# PROBLEM TO WORK ON
Give the data below again exactly, and drop each picture from it.

(DATASET RECORDS Opens)

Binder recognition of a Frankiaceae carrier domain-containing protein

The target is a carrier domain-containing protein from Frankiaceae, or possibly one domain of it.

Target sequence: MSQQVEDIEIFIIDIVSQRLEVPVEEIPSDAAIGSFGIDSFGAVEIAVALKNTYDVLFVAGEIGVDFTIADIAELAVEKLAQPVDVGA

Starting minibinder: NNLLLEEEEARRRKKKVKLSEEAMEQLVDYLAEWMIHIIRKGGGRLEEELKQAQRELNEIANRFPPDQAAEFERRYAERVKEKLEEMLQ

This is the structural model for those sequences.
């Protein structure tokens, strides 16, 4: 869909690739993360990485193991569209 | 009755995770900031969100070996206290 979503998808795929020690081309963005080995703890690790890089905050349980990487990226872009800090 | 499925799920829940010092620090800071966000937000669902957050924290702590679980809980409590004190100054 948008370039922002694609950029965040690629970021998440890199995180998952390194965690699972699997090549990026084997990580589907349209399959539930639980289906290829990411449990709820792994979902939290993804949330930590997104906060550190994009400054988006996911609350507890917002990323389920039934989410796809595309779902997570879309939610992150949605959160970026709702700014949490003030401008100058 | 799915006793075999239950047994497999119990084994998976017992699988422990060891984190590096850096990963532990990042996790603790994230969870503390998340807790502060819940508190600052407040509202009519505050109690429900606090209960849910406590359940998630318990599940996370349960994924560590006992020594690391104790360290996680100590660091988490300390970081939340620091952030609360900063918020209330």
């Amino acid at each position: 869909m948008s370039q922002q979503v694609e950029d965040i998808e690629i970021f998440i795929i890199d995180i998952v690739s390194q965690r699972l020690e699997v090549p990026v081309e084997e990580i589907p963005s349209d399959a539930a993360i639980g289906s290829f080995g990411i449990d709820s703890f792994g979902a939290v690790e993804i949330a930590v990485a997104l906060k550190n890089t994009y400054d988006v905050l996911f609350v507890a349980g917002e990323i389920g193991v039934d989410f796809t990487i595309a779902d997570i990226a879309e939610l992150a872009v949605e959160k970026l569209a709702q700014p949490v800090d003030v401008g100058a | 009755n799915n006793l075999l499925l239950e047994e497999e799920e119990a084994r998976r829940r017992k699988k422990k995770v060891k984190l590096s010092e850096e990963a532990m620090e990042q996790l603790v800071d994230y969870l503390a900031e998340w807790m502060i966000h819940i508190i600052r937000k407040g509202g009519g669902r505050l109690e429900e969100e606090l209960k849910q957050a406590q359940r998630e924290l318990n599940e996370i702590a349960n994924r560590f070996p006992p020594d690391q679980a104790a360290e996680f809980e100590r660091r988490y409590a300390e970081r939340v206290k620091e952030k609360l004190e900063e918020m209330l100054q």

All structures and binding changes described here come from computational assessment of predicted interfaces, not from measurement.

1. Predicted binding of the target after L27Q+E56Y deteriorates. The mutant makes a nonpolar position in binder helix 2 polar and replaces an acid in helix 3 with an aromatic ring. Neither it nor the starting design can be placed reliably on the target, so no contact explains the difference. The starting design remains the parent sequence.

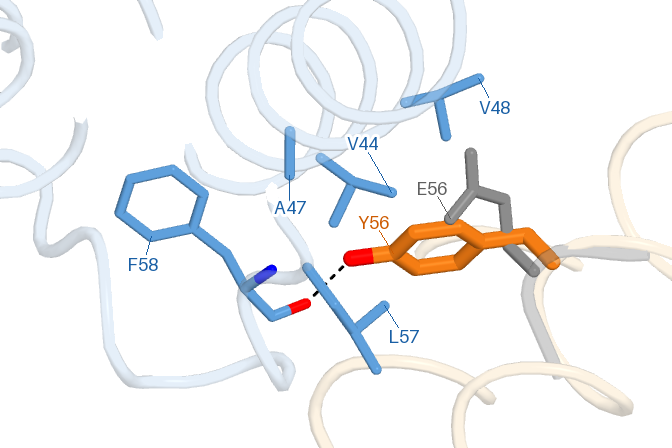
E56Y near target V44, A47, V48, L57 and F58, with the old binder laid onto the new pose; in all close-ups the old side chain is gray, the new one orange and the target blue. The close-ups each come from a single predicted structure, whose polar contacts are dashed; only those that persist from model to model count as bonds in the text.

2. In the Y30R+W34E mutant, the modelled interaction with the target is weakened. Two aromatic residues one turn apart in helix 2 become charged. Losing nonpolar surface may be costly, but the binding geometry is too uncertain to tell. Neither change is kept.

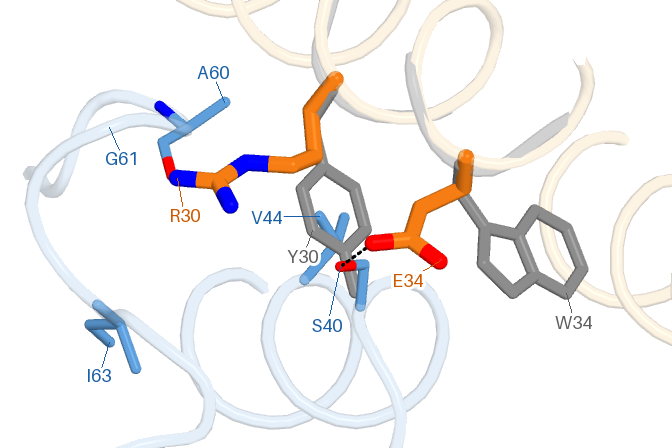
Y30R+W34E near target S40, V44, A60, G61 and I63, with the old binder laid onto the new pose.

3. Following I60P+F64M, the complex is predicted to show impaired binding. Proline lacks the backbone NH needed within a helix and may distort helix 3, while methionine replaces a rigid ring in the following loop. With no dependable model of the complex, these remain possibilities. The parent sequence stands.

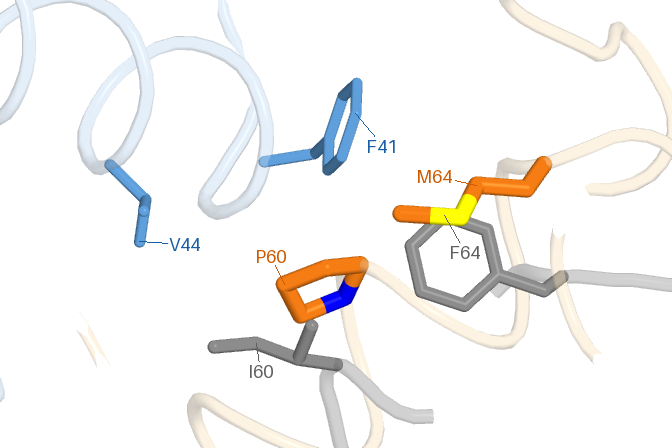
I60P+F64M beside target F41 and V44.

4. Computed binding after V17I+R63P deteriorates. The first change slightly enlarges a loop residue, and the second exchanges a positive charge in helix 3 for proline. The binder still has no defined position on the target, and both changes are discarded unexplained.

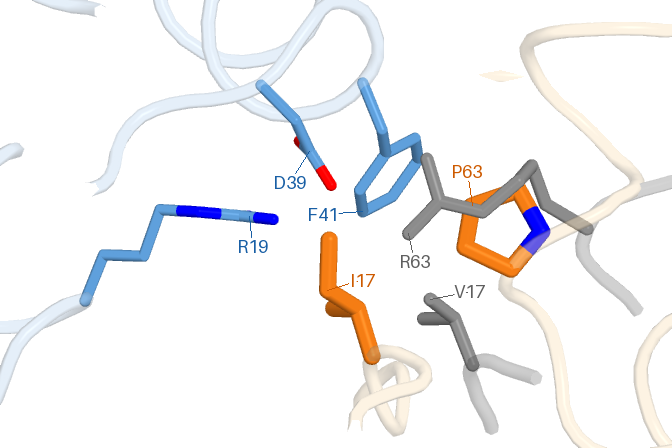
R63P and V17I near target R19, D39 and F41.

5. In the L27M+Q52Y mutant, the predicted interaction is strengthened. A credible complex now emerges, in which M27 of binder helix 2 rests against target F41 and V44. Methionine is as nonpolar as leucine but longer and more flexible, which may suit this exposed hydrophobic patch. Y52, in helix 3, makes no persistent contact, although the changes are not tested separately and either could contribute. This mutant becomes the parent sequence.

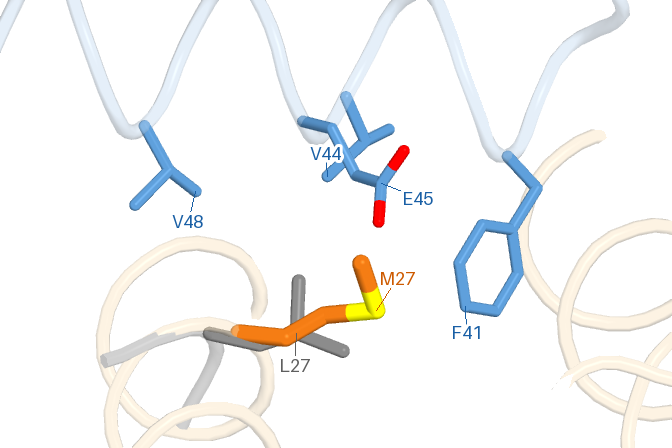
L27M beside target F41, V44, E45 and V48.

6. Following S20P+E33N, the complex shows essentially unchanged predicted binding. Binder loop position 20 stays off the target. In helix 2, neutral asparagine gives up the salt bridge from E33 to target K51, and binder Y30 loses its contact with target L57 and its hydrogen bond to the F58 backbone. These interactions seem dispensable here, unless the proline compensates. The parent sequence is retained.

(DATASET RECORDS Closes)

# ANSWER FOR THE TASK
Binder recognition of a Frankiaceae carrier domain-containing protein

The target is a carrier domain-containing protein from Frankiaceae, or possibly one domain of it.

Target sequence: MSQQVEDIEIFIIDIVSQRLEVPVEEIPSDAAIGSFGIDSFGAVEIAVALKNTYDVLFVAGEIGVDFTIADIAELAVEKLAQPVDVGA

Starting minibinder: NNLLLEEEEARRRKKKVKLSEEAMEQLVDYLAEWMIHIIRKGGGRLEEELKQAQRELNEIANRFPPDQAAEFERRYAERVKEKLEEMLQ

This is the structural model for those sequences.
């Protein structure tokens, strides 16, 4: 869909690739993360990485193991569209 | 009755995770900031969100070996206290 979503998808795929020690081309963005080995703890690790890089905050349980990487990226872009800090 | 499925799920829940010092620090800071966000937000669902957050924290702590679980809980409590004190100054 948008370039922002694609950029965040690629970021998440890199995180998952390194965690699972699997090549990026084997990580589907349209399959539930639980289906290829990411449990709820792994979902939290993804949330930590997104906060550190994009400054988006996911609350507890917002990323389920039934989410796809595309779902997570879309939610992150949605959160970026709702700014949490003030401008100058 | 799915006793075999239950047994497999119990084994998976017992699988422990060891984190590096850096990963532990990042996790603790994230969870503390998340807790502060819940508190600052407040509202009519505050109690429900606090209960849910406590359940998630318990599940996370349960994924560590006992020594690391104790360290996680100590660091988490300390970081939340620091952030609360900063918020209330």
């Amino acid at each position: 869909m948008s370039q922002q979503v694609e950029d965040i998808e690629i970021f998440i795929i890199d995180i998952v690739s390194q965690r699972l020690e699997v090549p990026v081309e084997e990580i589907p963005s349209d399959a539930a993360i639980g289906s290829f080995g990411i449990d709820s703890f792994g979902a939290v690790e993804i949330a930590v990485a997104l906060k550190n890089t994009y400054d988006v905050l996911f609350v507890a349980g917002e990323i389920g193991v039934d989410f796809t990487i595309a779902d997570i990226a879309e939610l992150a872009v949605e959160k970026l569209a709702q700014p949490v800090d003030v401008g100058a | 009755n799915n006793l075999l499925l239950e047994e497999e799920e119990a084994r998976r829940r017992k699988k422990k995770v060891k984190l590096s010092e850096e990963a532990m620090e990042q996790l603790v800071d994230y969870l503390a900031e998340w807790m502060i966000h819940i508190i600052r937000k407040g509202g009519g669902r505050l109690e429900e969100e606090l209960k849910q957050a406590q359940r998630e924290l318990n599940e996370i702590a349960n994924r560590f070996p006992p020594d690391q679980a104790a360290e996680f809980e100590r660091r988490y409590a300390e970081r939340v206290k620091e952030k609360l004190e900063e918020m209330l100054q």

All structures and binding changes described here come from computational assessment of predicted interfaces, not from measurement.

1. Predicted binding of the target after L27Q+E56Y deteriorates. The mutant makes a nonpolar position in binder helix 2 polar and replaces an acid in helix 3 with an aromatic ring. Neither it nor the starting design can be placed reliably on the target, so no contact explains the difference. The starting design remains the parent sequence.

E56Y near target V44, A47, V48, L57 and F58, with the old binder laid onto the new pose; in all close-ups the old side chain is gray, the new one orange and the target blue. The close-ups each come from a single predicted structure, whose polar contacts are dashed; only those that persist from model to model count as bonds in the text.

2. In the Y30R+W34E mutant, the modelled interaction with the target is weakened. Two aromatic residues one turn apart in helix 2 become charged. Losing nonpolar surface may be costly, but the binding geometry is too uncertain to tell. Neither change is kept.

Y30R+W34E near target S40, V44, A60, G61 and I63, with the old binder laid onto the new pose.

3. Following I60P+F64M, the complex is predicted to show impaired binding. Proline lacks the backbone NH needed within a helix and may distort helix 3, while methionine replaces a rigid ring in the following loop. With no dependable model of the complex, these remain possibilities. The parent sequence stands.

I60P+F64M beside target F41 and V44.

4. Computed binding after V17I+R63P deteriorates. The first change slightly enlarges a loop residue, and the second exchanges a positive charge in helix 3 for proline. The binder still has no defined position on the target, and both changes are discarded unexplained.

R63P and V17I near target R19, D39 and F41.

5. In the L27M+Q52Y mutant, the predicted interaction is strengthened. A credible complex now emerges, in which M27 of binder helix 2 rests against target F41 and V44. Methionine is as nonpolar as leucine but longer and more flexible, which may suit this exposed hydrophobic patch. Y52, in helix 3, makes no persistent contact, although the changes are not tested separately and either could contribute. This mutant becomes the parent sequence.

L27M beside target F41, V44, E45 and V48.

6. Following S20P+E33N, the complex shows essentially unchanged predicted binding. Binder loop position 20 stays off the target. In helix 2, neutral asparagine gives up the salt bridge from E33 to target K51, and binder Y30 loses its contact with target L57 and its hydrogen bond to the F58 backbone. These interactions seem dispensable here, unless the proline compensates. The parent sequence is retained.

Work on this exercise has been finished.